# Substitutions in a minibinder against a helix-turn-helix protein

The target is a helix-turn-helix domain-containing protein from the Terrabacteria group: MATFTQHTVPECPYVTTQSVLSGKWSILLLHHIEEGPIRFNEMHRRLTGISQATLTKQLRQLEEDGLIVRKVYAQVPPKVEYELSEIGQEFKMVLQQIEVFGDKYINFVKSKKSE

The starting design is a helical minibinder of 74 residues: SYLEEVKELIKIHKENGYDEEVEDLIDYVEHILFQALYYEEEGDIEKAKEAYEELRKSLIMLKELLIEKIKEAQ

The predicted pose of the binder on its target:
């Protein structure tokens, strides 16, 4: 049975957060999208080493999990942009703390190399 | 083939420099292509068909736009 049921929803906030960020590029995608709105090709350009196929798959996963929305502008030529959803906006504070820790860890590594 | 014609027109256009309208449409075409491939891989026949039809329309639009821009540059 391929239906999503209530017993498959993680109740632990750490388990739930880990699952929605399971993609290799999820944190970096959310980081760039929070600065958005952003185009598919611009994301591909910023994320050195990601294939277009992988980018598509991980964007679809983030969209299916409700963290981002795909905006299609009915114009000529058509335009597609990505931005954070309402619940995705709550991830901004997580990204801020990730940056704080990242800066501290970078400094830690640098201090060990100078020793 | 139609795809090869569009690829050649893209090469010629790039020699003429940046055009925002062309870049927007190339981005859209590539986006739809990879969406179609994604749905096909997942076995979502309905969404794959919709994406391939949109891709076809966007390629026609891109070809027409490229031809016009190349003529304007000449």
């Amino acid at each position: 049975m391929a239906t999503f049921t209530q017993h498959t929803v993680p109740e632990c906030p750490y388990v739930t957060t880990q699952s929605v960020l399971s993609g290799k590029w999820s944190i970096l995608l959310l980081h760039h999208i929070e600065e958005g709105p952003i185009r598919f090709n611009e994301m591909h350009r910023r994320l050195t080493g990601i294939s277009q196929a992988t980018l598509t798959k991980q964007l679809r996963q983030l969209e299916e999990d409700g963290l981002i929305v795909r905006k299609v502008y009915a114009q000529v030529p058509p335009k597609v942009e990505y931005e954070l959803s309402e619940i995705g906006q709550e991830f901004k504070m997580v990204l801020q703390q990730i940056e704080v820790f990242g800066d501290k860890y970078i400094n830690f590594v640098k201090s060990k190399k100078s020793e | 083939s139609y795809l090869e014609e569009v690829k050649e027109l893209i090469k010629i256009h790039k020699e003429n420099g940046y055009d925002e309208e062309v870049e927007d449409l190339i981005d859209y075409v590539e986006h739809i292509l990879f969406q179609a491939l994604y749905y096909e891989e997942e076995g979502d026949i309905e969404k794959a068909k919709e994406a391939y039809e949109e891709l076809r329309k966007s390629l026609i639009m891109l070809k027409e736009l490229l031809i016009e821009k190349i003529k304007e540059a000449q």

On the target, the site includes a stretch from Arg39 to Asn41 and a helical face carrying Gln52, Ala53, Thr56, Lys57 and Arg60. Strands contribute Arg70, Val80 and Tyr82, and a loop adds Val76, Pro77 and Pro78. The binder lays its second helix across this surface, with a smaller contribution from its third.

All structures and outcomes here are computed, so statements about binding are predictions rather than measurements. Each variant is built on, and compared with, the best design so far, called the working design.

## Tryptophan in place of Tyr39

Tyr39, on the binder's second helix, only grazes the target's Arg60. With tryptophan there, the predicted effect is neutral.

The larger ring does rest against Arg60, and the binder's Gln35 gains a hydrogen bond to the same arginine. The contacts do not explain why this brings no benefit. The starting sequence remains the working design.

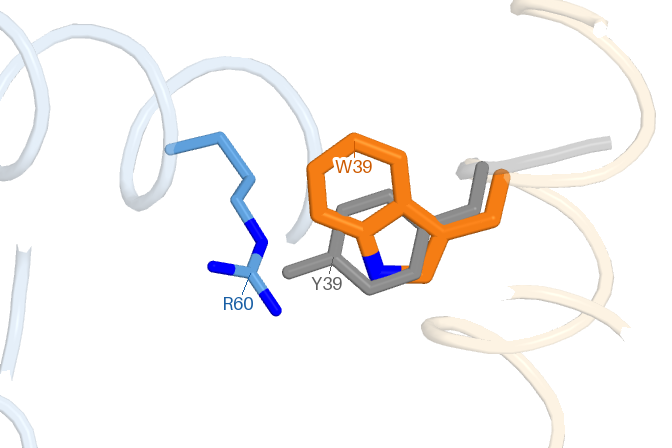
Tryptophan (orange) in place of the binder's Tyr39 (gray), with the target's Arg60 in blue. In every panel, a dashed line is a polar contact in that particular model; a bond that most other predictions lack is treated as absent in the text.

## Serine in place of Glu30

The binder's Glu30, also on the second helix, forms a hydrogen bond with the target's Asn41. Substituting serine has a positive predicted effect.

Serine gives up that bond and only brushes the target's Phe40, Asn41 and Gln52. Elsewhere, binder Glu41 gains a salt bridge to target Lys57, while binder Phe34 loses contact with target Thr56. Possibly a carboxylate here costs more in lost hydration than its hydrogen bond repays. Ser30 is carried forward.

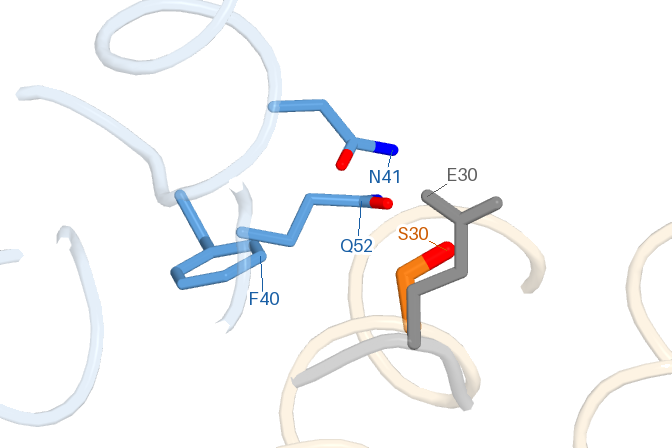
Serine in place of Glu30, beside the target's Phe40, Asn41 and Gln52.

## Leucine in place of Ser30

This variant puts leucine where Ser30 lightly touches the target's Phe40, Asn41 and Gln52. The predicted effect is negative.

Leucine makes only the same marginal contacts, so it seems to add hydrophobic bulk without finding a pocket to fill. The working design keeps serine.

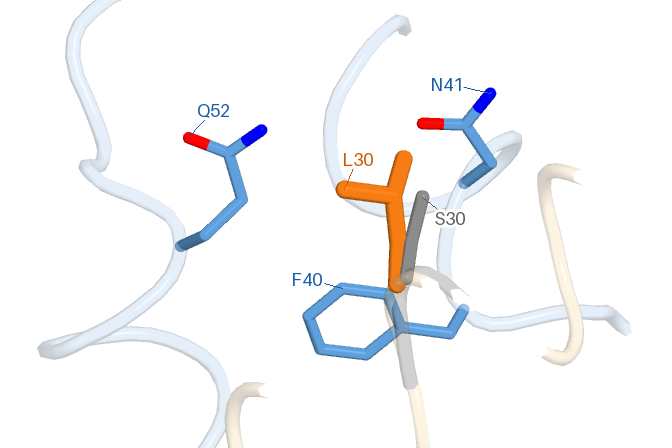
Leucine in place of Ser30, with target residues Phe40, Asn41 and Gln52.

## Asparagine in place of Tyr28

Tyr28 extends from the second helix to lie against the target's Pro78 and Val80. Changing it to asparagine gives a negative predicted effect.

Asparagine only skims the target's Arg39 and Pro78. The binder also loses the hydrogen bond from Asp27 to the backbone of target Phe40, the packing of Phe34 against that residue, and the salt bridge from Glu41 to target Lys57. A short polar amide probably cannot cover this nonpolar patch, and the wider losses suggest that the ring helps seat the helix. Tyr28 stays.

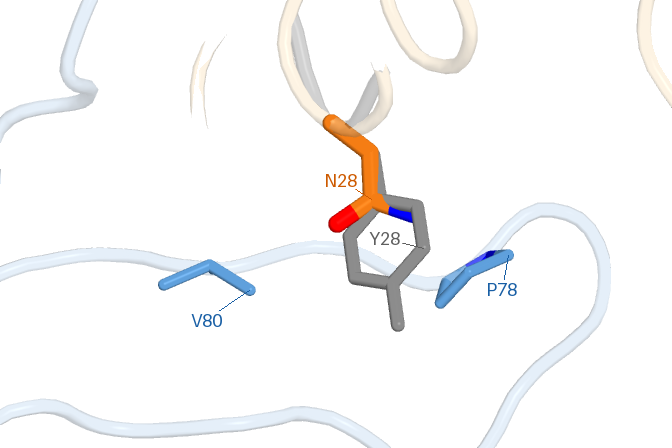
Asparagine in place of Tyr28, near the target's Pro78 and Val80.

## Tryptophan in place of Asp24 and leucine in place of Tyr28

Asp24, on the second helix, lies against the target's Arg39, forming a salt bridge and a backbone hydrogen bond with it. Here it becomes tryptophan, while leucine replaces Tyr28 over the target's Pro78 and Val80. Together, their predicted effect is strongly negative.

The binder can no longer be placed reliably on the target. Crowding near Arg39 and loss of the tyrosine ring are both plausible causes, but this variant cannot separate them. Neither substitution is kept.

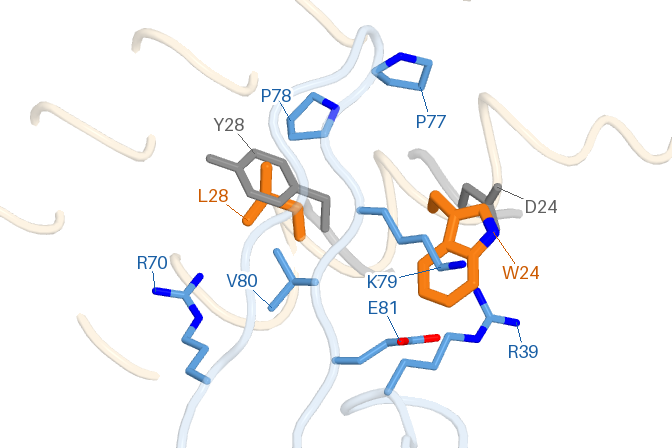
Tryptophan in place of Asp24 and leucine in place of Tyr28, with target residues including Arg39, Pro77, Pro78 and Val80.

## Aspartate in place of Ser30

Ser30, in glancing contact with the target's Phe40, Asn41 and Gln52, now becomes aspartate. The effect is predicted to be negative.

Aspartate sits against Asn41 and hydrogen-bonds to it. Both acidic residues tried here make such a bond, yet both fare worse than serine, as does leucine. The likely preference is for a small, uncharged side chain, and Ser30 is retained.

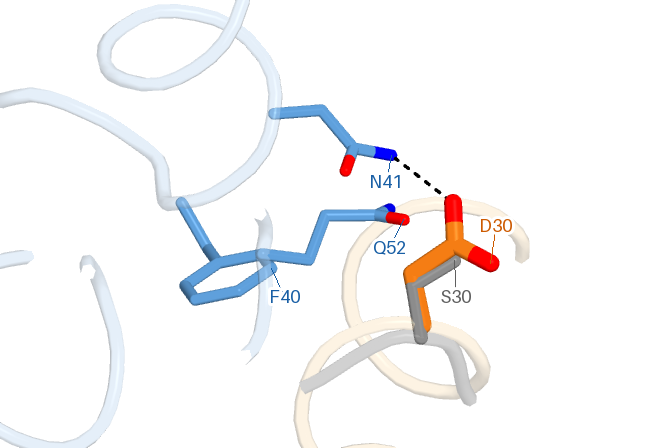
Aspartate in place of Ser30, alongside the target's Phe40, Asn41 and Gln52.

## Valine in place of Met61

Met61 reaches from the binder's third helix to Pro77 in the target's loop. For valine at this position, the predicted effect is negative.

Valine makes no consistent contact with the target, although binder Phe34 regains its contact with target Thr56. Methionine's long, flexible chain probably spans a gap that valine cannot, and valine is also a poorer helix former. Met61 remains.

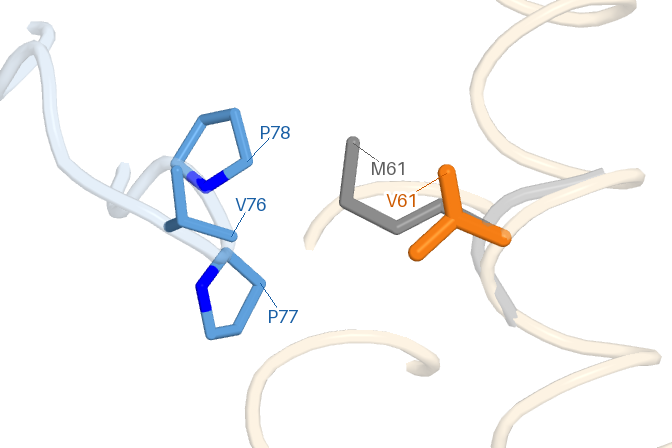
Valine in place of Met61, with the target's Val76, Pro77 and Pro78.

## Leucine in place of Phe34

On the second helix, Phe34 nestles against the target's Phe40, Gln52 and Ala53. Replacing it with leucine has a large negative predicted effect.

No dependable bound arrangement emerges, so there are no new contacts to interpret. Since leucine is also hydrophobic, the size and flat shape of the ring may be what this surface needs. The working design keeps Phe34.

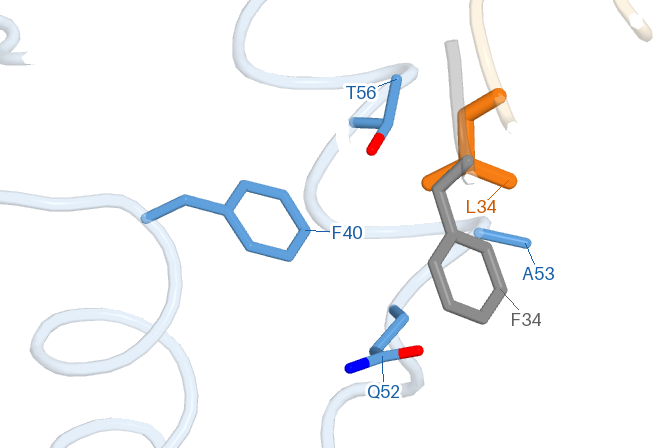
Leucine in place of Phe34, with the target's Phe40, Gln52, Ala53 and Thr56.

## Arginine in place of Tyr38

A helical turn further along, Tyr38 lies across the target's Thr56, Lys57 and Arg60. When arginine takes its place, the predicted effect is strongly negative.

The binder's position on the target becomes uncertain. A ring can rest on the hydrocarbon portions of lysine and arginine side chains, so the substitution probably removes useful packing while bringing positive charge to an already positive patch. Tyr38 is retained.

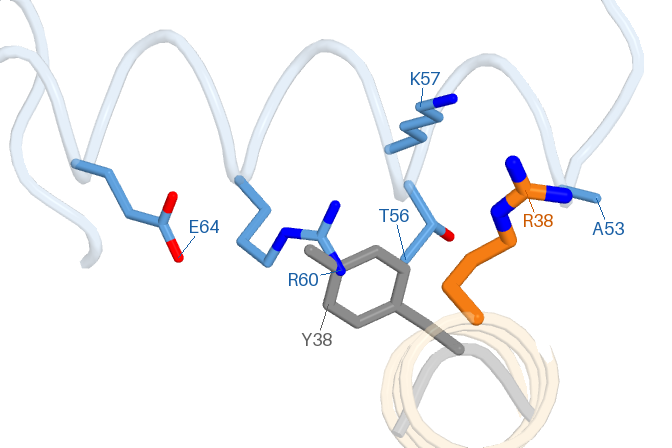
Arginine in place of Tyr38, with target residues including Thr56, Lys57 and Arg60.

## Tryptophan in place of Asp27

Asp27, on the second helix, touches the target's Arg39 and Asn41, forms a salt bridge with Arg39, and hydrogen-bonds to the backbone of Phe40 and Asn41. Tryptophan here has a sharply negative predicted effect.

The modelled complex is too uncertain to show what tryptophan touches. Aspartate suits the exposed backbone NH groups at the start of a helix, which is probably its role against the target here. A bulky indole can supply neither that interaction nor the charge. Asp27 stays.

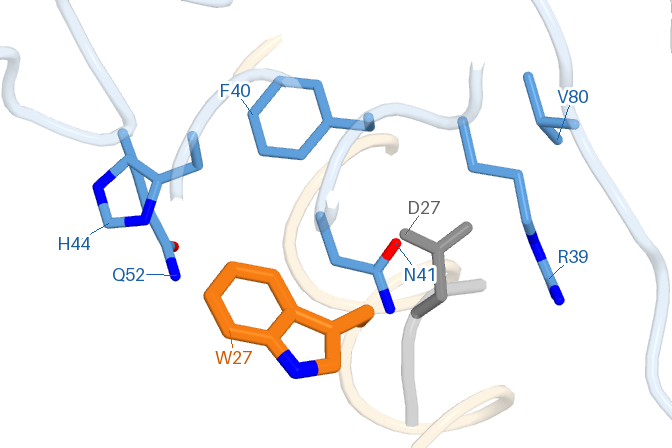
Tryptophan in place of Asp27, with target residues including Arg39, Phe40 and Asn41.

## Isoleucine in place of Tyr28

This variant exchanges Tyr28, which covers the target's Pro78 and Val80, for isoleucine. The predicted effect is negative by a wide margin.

__About this exercise__:
Write out, exactly and with nothing else, the lines of the listing above from its first line through the line with "The predicted pose".

__Answer to this exercise__:
# Substitutions in a minibinder against a helix-turn-helix protein

The target is a helix-turn-helix domain-containing protein from the Terrabacteria group: MATFTQHTVPECPYVTTQSVLSGKWSILLLHHIEEGPIRFNEMHRRLTGISQATLTKQLRQLEEDGLIVRKVYAQVPPKVEYELSEIGQEFKMVLQQIEVFGDKYINFVKSKKSE

The starting design is a helical minibinder of 74 residues: SYLEEVKELIKIHKENGYDEEVEDLIDYVEHILFQALYYEEEGDIEKAKEAYEELRKSLIMLKELLIEKIKEAQ

The predicted pose of the binder on its target:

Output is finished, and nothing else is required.